[Start of Attachment]
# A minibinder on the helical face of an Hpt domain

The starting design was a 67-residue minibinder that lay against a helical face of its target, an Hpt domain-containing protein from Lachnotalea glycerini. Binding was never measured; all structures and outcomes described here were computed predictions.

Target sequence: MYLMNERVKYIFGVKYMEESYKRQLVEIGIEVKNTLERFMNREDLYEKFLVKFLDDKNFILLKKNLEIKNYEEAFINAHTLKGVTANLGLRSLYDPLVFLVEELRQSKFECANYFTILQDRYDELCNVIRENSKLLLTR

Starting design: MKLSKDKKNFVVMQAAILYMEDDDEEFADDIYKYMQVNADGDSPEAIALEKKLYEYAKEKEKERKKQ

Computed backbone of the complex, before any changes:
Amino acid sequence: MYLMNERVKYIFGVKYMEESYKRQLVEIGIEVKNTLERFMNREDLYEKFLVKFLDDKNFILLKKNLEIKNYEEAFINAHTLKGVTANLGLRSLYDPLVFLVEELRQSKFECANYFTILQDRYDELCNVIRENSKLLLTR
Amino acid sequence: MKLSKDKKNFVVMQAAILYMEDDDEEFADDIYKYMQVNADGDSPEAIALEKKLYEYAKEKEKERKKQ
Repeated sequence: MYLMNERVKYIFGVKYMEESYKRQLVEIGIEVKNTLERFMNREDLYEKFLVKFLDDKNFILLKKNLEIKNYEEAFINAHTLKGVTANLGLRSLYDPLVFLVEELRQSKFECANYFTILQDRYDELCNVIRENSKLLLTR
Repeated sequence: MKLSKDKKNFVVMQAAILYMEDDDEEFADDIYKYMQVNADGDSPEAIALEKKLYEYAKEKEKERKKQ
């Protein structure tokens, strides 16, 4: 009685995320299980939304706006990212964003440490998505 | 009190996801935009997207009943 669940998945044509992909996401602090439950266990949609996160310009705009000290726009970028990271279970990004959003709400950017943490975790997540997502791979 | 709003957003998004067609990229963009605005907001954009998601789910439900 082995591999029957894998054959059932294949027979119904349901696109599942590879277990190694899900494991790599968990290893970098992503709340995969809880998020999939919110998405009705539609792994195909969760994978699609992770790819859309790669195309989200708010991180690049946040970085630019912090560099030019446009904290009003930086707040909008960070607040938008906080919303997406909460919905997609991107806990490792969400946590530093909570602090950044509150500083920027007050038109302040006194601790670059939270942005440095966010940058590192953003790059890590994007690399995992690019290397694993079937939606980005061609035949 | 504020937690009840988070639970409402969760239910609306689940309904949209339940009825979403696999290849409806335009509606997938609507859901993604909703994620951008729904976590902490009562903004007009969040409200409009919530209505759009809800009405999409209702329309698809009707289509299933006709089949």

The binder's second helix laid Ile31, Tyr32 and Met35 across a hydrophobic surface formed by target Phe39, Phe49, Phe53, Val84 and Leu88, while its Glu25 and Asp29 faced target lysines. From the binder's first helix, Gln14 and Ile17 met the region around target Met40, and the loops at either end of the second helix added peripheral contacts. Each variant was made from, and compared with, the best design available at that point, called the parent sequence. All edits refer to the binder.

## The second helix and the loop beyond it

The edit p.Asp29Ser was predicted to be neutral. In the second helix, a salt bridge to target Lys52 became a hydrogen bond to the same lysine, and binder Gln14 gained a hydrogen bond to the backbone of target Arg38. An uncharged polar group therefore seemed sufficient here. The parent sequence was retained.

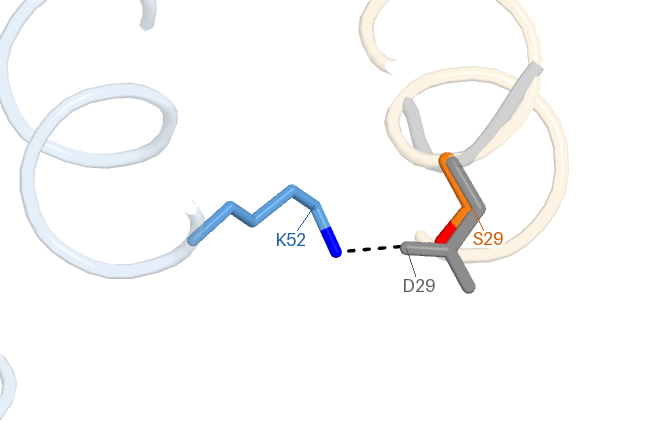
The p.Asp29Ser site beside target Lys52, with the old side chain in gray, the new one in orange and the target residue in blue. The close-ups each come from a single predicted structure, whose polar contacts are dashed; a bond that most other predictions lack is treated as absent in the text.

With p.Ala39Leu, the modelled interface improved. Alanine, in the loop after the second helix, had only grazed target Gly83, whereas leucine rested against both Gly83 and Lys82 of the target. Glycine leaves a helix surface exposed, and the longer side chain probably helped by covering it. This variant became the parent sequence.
[End of Attachment]
### PROBLEM REQUIREMENTS
In transcribing the records, omit the pictures and keep everything else exactly as it appears.

### EXERCISE RESPONSE
# A minibinder on the helical face of an Hpt domain

The starting design was a 67-residue minibinder that lay against a helical face of its target, an Hpt domain-containing protein from Lachnotalea glycerini. Binding was never measured; all structures and outcomes described here were computed predictions.

Target sequence: MYLMNERVKYIFGVKYMEESYKRQLVEIGIEVKNTLERFMNREDLYEKFLVKFLDDKNFILLKKNLEIKNYEEAFINAHTLKGVTANLGLRSLYDPLVFLVEELRQSKFECANYFTILQDRYDELCNVIRENSKLLLTR

Starting design: MKLSKDKKNFVVMQAAILYMEDDDEEFADDIYKYMQVNADGDSPEAIALEKKLYEYAKEKEKERKKQ

Computed backbone of the complex, before any changes:
Amino acid sequence: MYLMNERVKYIFGVKYMEESYKRQLVEIGIEVKNTLERFMNREDLYEKFLVKFLDDKNFILLKKNLEIKNYEEAFINAHTLKGVTANLGLRSLYDPLVFLVEELRQSKFECANYFTILQDRYDELCNVIRENSKLLLTR
Amino acid sequence: MKLSKDKKNFVVMQAAILYMEDDDEEFADDIYKYMQVNADGDSPEAIALEKKLYEYAKEKEKERKKQ
Repeated sequence: MYLMNERVKYIFGVKYMEESYKRQLVEIGIEVKNTLERFMNREDLYEKFLVKFLDDKNFILLKKNLEIKNYEEAFINAHTLKGVTANLGLRSLYDPLVFLVEELRQSKFECANYFTILQDRYDELCNVIRENSKLLLTR
Repeated sequence: MKLSKDKKNFVVMQAAILYMEDDDEEFADDIYKYMQVNADGDSPEAIALEKKLYEYAKEKEKERKKQ
């Protein structure tokens, strides 16, 4: 009685995320299980939304706006990212964003440490998505 | 009190996801935009997207009943 669940998945044509992909996401602090439950266990949609996160310009705009000290726009970028990271279970990004959003709400950017943490975790997540997502791979 | 709003957003998004067609990229963009605005907001954009998601789910439900 082995591999029957894998054959059932294949027979119904349901696109599942590879277990190694899900494991790599968990290893970098992503709340995969809880998020999939919110998405009705539609792994195909969760994978699609992770790819859309790669195309989200708010991180690049946040970085630019912090560099030019446009904290009003930086707040909008960070607040938008906080919303997406909460919905997609991107806990490792969400946590530093909570602090950044509150500083920027007050038109302040006194601790670059939270942005440095966010940058590192953003790059890590994007690399995992690019290397694993079937939606980005061609035949 | 504020937690009840988070639970409402969760239910609306689940309904949209339940009825979403696999290849409806335009509606997938609507859901993604909703994620951008729904976590902490009562903004007009969040409200409009919530209505759009809800009405999409209702329309698809009707289509299933006709089949």

The binder's second helix laid Ile31, Tyr32 and Met35 across a hydrophobic surface formed by target Phe39, Phe49, Phe53, Val84 and Leu88, while its Glu25 and Asp29 faced target lysines. From the binder's first helix, Gln14 and Ile17 met the region around target Met40, and the loops at either end of the second helix added peripheral contacts. Each variant was made from, and compared with, the best design available at that point, called the parent sequence. All edits refer to the binder.

## The second helix and the loop beyond it

The edit p.Asp29Ser was predicted to be neutral. In the second helix, a salt bridge to target Lys52 became a hydrogen bond to the same lysine, and binder Gln14 gained a hydrogen bond to the backbone of target Arg38. An uncharged polar group therefore seemed sufficient here. The parent sequence was retained.

The p.Asp29Ser site beside target Lys52, with the old side chain in gray, the new one in orange and the target residue in blue. The close-ups each come from a single predicted structure, whose polar contacts are dashed; a bond that most other predictions lack is treated as absent in the text.

With p.Ala39Leu, the modelled interface improved. Alanine, in the loop after the second helix, had only grazed target Gly83, whereas leucine rested against both Gly83 and Lys82 of the target. Glycine leaves a helix surface exposed, and the longer side chain probably helped by covering it. This variant became the parent sequence.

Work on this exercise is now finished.